While reading the listing below, count how many lines hold the word "nanobody", and answer with the number only.
▽
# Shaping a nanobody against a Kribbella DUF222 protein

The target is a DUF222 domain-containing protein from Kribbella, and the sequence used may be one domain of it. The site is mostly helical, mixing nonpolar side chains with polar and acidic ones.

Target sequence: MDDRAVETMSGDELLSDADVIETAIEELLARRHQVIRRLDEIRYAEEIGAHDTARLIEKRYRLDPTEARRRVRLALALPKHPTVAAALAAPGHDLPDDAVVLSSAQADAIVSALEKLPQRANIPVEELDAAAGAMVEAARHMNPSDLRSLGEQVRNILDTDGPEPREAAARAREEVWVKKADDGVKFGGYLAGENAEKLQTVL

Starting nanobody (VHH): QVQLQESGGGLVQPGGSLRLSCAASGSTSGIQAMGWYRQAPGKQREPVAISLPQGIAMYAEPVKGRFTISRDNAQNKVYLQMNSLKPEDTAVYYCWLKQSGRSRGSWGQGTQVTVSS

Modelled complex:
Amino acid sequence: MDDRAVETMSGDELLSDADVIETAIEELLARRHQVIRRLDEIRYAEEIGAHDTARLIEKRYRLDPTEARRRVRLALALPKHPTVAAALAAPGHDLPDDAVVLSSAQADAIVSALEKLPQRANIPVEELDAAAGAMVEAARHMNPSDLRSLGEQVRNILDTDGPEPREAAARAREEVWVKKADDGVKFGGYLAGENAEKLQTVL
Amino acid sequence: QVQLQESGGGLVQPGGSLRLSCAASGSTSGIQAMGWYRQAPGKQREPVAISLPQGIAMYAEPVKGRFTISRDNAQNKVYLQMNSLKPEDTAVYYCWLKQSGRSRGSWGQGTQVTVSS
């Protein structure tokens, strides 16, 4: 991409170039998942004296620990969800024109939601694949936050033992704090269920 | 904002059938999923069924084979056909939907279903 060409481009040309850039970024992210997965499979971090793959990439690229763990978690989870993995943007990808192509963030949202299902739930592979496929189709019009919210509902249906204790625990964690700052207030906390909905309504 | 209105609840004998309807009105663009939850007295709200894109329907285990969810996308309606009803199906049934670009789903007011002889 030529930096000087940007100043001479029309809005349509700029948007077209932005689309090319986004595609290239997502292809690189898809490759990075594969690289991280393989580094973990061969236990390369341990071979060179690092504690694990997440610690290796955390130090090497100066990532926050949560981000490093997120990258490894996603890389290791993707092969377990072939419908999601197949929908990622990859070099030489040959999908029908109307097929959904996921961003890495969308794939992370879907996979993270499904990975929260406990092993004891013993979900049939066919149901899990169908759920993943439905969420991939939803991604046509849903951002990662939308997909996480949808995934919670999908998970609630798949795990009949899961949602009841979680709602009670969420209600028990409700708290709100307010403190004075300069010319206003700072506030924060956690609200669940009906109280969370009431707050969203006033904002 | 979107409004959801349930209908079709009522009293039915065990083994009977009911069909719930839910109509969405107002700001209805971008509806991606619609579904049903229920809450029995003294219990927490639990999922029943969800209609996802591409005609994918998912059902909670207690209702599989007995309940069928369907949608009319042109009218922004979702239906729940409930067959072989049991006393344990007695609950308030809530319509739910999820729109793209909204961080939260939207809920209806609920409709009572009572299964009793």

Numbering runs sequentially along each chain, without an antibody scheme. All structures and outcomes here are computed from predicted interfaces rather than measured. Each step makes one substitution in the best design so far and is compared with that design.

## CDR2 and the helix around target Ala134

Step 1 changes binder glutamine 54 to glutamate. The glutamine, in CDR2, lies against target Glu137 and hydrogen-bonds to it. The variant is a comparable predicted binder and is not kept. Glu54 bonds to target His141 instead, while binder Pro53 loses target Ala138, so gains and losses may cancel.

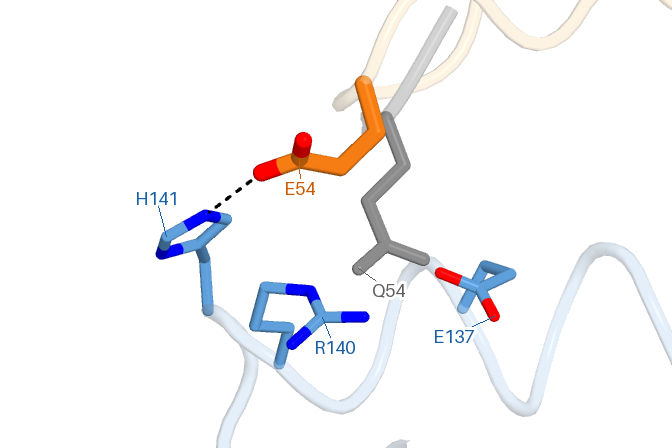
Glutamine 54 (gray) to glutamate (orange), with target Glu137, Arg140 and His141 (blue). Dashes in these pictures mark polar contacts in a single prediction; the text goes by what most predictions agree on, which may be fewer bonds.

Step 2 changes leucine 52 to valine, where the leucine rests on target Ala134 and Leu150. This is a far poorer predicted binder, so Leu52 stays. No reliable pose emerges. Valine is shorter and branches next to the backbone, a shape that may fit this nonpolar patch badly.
△
[Response to the task]
2